The late British astronomer David S. Evans even suspected in 1968 that at the core of this nebula were actually two stars, although one should be hidden by gas and dust. The revelation of Webb’s photo, 54 years later, is the ability to see the faintest star, the true source of the nebula, in great detail with the telescope’s mid-infrared instrument.
NASA scientists marveled at the intricate detail shown. On the outer edges are bright, straight light needles. They are foci of the central stars, like those biblical representations of God, rays of the sun pouring through the clouds after a storm.
The European Space Agency released the highest resolution image of the sun and its crown ever made in March 2022. Credit: ESA / NASA / Solar Orbiter / EUI Team / Data Processing: E. Kraaikamp (ROB)
The sun is halfway to the fate of the southern ring, said Paul Sutter, a research professor at Stony Brook University and author of How to Die in Space.
Researchers have estimated the age of the sun by observing all kinds of stars at different intervals. Think about it like taking snapshots of people at different stages of life, Sutter says: baby birth, Little League games, weddings, illness and then death. These observations are combined with knowledge of physics happening in the core of the sun.
“It turns out our sun is middle-aged. He’s going through a middle-aged crisis right now. He’s just bought a Corvette and he’s worried about his retirement fund. It’s right there.”
“It turns out our sun is middle-aged,” Sutter said. “Right now he’s going through a midlife crisis. He just bought a Corvette and is worried about his retirement fund. It’s right there.”
The image of the southern ring nebula captured in December 1995 by the Hubble Space Telescope, the visible light predecessor of the James Webb Space Telescope, lacks the complex details revealed in the new images. Credit: NASA / The Hubble Heritage Team (STScI / AURA / NASA)
In astronomy, looking further translates into observing the past because light and other forms of radiation have to travel incredible distances to reach us. It is conceivable that the South Ring light show is over, its white dwarf can no longer illuminate it. But in all likelihood, it’s probably going on, albeit more faintly, says Rodolfo Montez, who studies sun-dying stars at the Harvard and Smithsonian Center for Astrophysics.
Through the Hubble Space Telescope, Webb’s predecessor of visible light, experts in planetary nebulae have found so many irregular, non-spherical shapes between these celestial structures, influenced by a second central star, that they wonder if they have the extra star. it’s really a key ingredient. for its creation.
“It’s called the binary hypothesis, which would suggest that all the stars in binary systems make planetary nebulae,” Mondez said. “But then we’re not clear what stars like our sun would do in that frame.”
Just one more mystery for Webb to unravel.
This parallel comparison shows observations of the southern ring nebula in near-infrared light, on the left, and mid-infrared light, on the right, from NASA’s James Webb Space Telescope. Credit: NASA / ESA / CSA / STScI
The ripples coming off the dying star in the southern ring nebula carry metals through space like spores.

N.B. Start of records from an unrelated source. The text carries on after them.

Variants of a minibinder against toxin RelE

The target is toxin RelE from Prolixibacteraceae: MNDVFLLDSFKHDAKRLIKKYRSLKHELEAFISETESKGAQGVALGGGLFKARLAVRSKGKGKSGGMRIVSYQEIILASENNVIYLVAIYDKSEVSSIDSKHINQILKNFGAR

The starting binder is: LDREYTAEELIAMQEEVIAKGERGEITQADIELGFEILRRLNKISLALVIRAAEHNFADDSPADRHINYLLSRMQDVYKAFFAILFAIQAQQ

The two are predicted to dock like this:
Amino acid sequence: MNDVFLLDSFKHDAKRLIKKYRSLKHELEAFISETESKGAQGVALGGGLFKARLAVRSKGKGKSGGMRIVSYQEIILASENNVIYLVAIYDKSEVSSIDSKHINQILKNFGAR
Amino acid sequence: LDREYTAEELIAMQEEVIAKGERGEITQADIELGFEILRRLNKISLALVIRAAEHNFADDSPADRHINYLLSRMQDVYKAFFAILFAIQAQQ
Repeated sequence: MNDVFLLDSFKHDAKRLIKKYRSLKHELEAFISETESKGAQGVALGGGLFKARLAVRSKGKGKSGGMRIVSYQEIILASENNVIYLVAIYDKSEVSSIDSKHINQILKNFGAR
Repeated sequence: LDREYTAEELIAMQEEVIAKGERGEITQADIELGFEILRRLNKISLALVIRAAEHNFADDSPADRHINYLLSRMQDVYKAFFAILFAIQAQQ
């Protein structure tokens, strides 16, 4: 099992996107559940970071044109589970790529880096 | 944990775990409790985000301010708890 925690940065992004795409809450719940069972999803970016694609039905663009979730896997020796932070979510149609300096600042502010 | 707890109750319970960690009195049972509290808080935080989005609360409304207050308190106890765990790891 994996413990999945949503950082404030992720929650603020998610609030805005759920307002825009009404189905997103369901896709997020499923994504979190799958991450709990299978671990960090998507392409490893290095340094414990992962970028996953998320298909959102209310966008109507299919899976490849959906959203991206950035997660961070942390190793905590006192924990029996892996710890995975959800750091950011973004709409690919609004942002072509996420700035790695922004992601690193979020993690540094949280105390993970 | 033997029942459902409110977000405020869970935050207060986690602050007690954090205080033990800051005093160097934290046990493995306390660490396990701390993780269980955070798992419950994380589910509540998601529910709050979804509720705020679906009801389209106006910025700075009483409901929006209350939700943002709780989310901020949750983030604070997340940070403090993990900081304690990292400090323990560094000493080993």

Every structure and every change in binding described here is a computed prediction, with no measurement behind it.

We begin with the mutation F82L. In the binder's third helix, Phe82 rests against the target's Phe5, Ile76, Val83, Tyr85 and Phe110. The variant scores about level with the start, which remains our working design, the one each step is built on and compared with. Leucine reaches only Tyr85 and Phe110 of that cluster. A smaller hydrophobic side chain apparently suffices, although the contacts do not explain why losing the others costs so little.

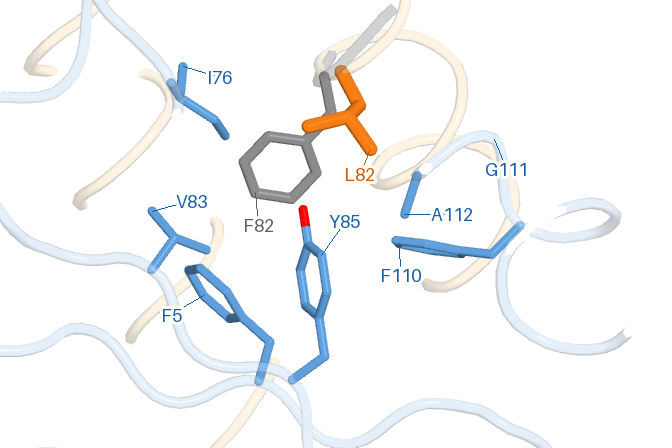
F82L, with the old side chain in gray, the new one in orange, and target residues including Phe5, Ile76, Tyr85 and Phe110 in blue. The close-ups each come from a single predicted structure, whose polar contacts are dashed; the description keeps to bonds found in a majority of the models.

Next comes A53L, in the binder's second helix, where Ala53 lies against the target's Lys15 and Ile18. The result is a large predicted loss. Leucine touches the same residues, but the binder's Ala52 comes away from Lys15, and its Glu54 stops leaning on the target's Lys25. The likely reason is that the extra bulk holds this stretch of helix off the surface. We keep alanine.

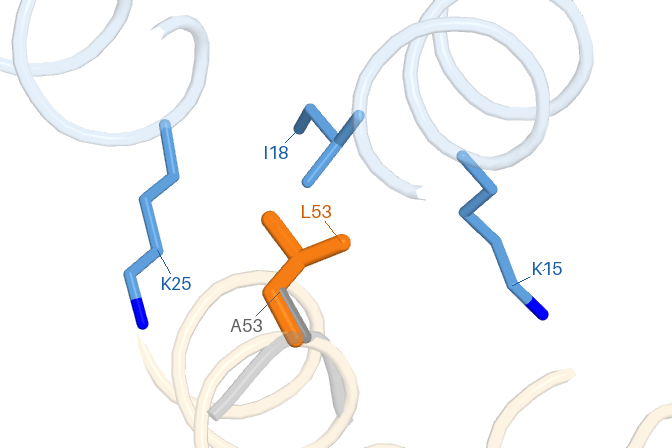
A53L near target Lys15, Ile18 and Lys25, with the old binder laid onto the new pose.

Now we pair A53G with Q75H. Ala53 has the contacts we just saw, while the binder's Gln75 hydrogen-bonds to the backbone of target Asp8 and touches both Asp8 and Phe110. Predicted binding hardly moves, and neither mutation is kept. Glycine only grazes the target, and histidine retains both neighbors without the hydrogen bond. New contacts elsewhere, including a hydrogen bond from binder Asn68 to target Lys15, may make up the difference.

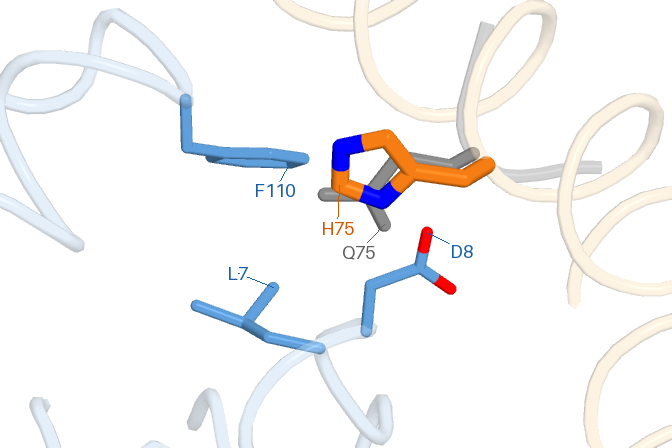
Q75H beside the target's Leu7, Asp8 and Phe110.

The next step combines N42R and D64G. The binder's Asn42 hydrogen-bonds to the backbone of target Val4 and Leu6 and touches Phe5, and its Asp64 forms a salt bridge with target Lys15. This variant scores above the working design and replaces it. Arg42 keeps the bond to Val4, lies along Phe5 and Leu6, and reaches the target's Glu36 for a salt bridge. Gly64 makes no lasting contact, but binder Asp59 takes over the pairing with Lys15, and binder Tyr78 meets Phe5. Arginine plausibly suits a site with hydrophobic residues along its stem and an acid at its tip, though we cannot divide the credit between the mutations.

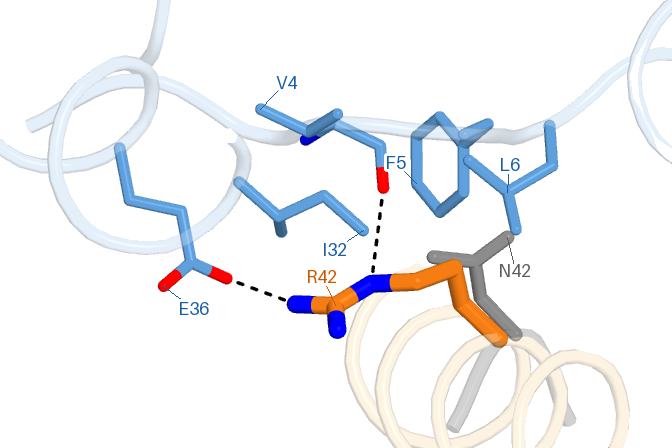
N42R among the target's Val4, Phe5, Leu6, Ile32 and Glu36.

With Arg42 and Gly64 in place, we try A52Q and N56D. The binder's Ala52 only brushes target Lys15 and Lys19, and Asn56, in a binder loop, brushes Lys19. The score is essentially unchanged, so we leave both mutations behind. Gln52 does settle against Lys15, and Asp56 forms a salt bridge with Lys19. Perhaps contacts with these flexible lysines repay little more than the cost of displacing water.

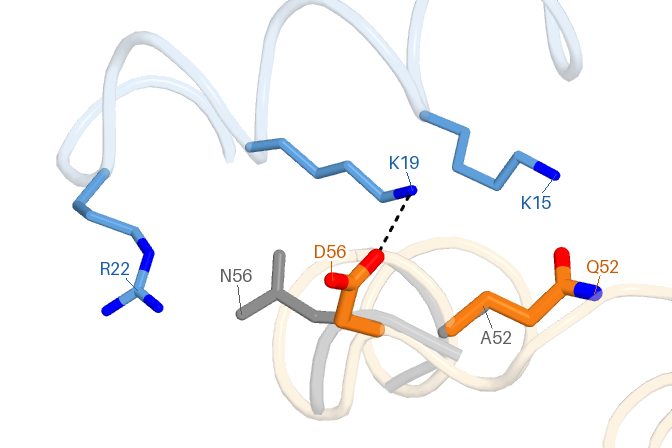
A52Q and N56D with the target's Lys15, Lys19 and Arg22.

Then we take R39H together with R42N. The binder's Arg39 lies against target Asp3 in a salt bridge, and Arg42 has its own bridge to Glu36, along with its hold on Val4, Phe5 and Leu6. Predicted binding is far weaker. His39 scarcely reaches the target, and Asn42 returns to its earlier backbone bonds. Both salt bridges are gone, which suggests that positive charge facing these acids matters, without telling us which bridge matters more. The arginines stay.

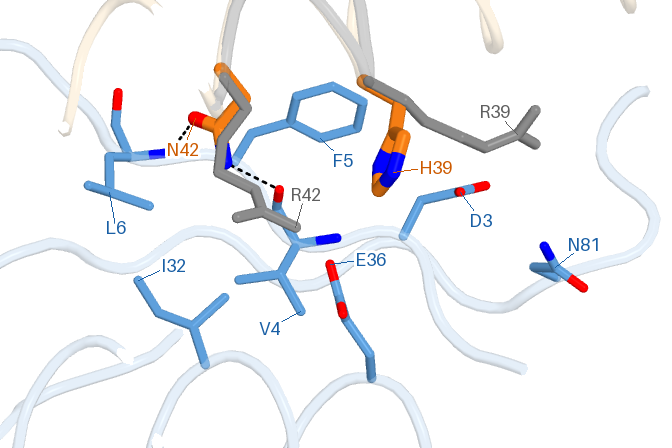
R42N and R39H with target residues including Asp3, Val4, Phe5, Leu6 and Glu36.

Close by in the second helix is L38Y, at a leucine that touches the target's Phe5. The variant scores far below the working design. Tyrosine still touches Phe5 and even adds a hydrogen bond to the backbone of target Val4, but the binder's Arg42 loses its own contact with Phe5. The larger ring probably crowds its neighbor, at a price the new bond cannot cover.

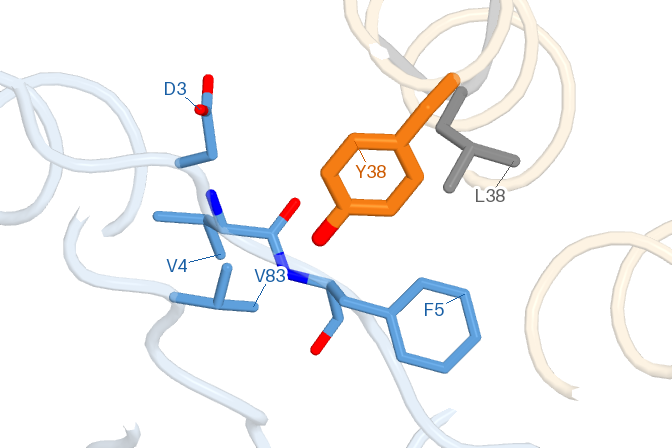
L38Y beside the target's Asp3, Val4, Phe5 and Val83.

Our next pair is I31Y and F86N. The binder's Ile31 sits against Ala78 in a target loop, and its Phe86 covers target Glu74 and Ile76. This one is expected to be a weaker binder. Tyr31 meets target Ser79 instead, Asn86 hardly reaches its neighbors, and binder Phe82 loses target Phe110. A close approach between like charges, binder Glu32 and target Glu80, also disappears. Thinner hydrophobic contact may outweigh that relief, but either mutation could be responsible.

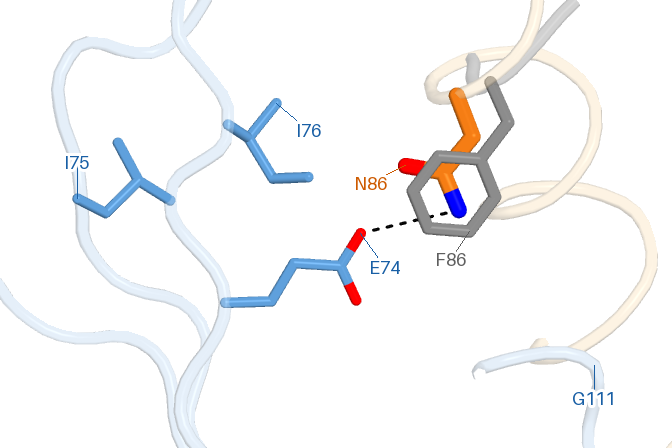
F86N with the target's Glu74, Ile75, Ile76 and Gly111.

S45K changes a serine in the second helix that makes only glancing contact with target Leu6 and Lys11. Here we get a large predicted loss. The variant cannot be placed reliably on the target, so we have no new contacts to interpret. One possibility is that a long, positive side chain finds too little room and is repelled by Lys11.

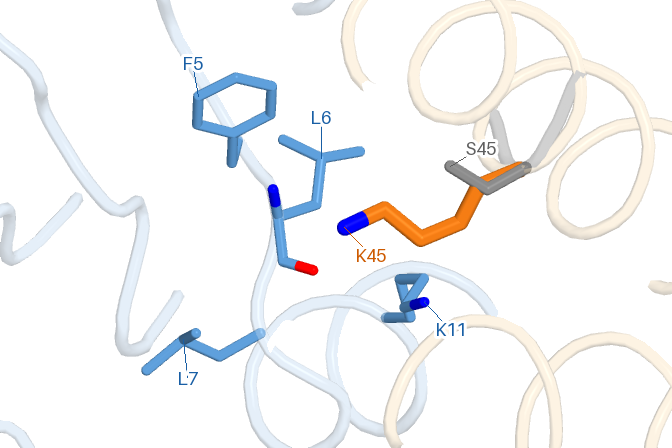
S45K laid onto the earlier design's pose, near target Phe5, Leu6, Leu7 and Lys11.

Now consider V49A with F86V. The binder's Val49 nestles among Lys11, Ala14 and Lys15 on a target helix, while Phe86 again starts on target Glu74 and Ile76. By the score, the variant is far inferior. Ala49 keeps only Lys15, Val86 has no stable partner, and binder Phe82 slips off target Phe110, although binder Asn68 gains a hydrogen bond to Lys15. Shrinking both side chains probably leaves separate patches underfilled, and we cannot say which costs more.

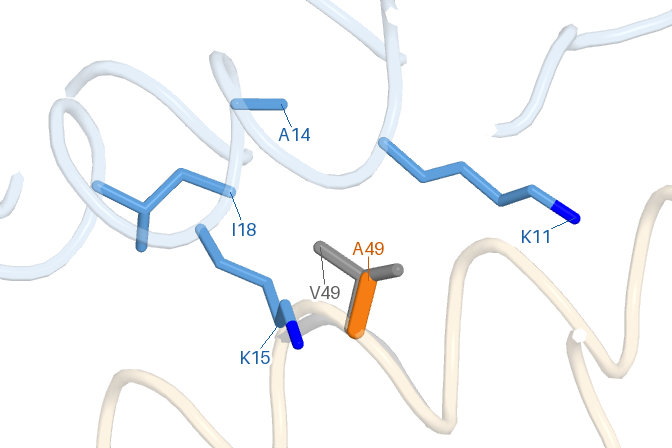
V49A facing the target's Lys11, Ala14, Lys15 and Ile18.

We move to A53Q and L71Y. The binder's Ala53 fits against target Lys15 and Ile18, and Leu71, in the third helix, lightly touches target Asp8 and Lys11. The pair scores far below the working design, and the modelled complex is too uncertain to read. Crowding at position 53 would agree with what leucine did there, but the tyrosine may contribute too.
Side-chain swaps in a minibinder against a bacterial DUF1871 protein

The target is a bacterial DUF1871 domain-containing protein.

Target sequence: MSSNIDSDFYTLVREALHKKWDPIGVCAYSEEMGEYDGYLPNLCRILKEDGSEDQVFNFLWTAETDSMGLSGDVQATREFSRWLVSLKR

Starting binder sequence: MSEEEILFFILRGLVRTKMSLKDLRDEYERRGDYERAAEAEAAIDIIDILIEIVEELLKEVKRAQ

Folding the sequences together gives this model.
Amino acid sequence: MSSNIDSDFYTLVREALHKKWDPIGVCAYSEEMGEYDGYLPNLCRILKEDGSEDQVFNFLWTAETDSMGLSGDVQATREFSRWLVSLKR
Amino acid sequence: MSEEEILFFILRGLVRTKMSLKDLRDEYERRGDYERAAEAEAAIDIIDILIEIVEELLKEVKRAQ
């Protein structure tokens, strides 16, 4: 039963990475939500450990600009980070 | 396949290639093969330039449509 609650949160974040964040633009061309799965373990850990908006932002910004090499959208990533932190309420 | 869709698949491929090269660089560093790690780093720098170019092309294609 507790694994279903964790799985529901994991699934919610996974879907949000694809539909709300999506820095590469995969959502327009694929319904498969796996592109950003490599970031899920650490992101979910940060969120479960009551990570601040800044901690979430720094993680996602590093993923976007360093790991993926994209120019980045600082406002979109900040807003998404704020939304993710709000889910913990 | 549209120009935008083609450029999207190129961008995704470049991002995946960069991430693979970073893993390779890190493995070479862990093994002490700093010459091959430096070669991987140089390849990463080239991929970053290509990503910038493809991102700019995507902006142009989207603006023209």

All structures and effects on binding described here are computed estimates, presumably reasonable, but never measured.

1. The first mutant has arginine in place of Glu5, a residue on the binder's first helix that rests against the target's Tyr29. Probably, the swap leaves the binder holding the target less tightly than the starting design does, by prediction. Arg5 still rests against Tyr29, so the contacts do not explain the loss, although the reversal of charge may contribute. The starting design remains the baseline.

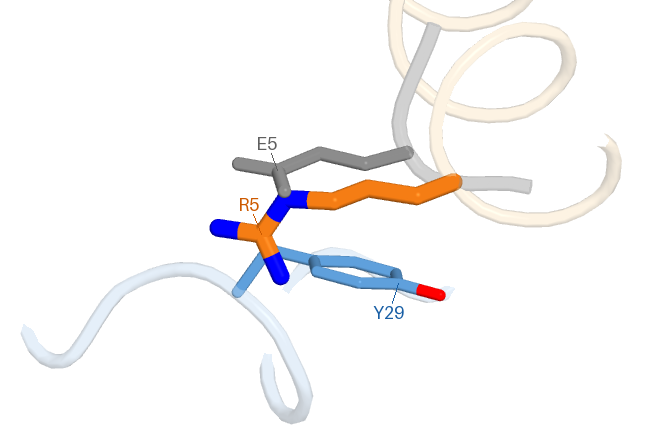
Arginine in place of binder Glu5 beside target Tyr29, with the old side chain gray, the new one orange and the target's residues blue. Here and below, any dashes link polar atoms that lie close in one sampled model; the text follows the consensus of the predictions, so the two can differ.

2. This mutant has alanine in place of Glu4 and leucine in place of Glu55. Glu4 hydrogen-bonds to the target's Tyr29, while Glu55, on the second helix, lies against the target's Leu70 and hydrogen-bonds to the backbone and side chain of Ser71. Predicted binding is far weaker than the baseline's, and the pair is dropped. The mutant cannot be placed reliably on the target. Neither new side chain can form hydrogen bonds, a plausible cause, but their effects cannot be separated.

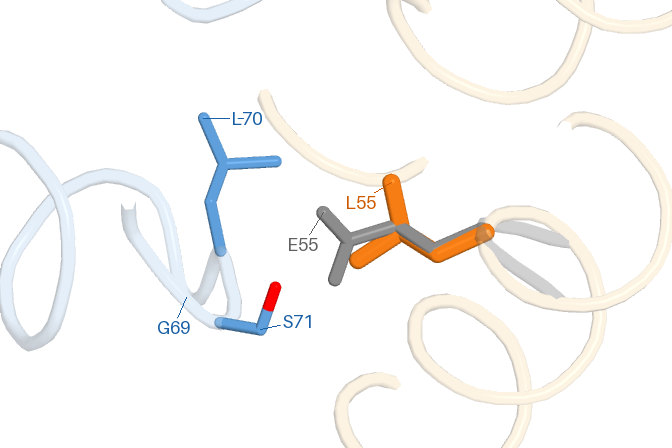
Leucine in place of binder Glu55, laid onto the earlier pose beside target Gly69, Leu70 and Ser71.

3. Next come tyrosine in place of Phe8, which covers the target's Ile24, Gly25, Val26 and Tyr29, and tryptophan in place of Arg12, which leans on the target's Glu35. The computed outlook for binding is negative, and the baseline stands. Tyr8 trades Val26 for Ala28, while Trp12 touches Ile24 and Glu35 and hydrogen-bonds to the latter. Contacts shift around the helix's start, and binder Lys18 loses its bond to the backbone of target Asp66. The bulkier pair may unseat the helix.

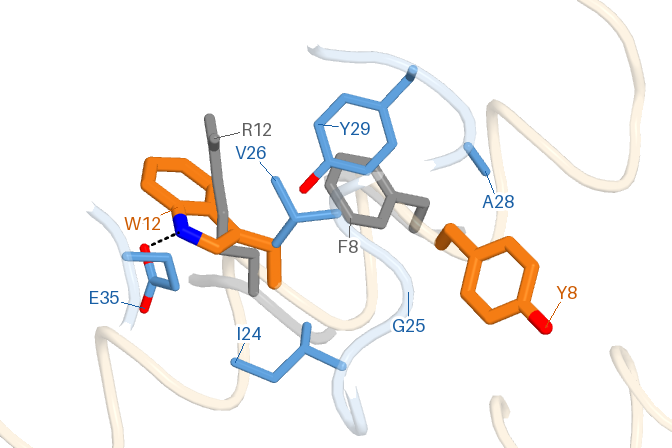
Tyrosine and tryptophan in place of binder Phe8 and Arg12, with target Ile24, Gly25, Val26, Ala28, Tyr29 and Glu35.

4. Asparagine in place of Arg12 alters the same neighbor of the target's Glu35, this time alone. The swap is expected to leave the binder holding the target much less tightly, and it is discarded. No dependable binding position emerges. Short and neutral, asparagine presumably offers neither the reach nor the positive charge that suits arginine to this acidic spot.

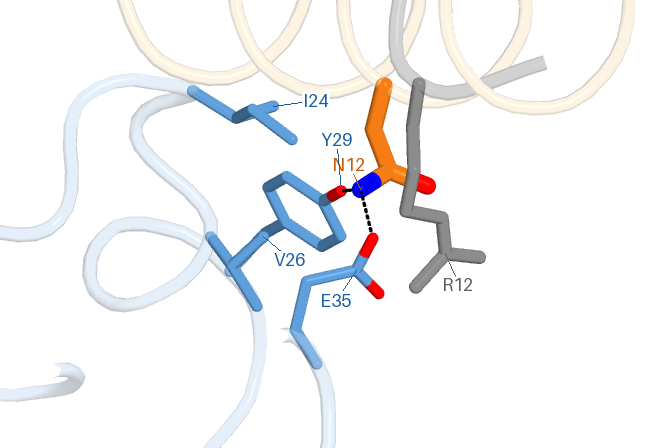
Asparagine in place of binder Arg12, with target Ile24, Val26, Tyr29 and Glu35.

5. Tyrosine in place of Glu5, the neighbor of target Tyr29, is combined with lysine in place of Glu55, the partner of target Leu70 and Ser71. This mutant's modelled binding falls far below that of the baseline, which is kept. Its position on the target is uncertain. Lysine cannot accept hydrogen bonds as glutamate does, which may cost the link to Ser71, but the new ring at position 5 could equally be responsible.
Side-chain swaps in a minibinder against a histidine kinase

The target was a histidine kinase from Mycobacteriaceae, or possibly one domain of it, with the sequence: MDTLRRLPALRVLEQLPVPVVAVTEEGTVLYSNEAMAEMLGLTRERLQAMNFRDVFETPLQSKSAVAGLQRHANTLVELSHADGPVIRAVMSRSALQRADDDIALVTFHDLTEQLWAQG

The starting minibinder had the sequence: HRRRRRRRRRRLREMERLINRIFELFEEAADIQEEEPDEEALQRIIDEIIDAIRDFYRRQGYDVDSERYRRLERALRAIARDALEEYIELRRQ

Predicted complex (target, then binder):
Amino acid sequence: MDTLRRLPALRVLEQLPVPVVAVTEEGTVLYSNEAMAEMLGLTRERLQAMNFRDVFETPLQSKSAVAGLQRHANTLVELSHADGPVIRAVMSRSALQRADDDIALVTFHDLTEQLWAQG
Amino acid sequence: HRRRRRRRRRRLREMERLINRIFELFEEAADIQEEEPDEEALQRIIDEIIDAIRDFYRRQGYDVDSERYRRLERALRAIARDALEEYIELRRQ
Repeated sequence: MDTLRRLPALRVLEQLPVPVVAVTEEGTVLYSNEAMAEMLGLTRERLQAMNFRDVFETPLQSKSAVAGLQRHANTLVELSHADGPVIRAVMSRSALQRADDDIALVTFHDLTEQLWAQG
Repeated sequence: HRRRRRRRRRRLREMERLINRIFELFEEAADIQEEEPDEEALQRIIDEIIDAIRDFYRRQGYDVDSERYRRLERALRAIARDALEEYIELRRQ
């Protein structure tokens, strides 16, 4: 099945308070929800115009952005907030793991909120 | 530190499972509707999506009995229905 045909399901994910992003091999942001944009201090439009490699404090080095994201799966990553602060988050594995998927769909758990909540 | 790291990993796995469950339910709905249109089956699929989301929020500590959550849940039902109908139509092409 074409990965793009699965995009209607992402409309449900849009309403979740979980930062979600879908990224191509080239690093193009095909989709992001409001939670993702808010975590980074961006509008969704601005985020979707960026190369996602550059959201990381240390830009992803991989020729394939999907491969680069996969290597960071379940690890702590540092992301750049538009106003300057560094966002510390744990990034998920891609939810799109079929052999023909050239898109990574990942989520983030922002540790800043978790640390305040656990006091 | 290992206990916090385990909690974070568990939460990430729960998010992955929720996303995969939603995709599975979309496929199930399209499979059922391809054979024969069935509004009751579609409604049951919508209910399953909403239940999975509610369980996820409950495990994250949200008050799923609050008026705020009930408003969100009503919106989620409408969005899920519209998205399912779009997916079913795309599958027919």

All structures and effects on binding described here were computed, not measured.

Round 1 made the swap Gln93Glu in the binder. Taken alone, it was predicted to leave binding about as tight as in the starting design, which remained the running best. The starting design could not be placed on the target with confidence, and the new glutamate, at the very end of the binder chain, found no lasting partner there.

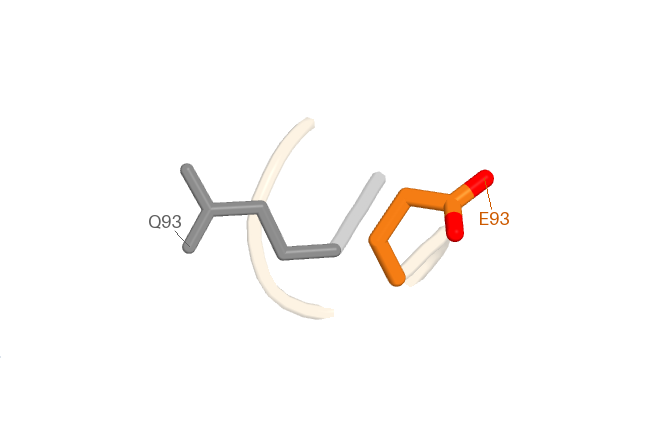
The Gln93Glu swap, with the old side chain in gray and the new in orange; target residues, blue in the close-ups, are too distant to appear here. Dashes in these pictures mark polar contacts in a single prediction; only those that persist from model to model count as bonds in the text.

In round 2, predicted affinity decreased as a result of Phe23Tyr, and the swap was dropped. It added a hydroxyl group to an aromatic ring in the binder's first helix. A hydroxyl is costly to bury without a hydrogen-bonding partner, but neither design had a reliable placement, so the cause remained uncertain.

These last breaths will forge molecules and germinate new objects into the cosmos. Astrophysicists say that stars are factories of elements: they make carbon, for example, the same chemical on which humans and much of life on Earth are based.
Are we sad about the death of the star?
Pontoppidan gave an indirect answer. His answer was based on science, but it sounded almost spiritual.
“This is the end of the star,” he said. “But it’s the beginning for other stars and for other planetary systems.”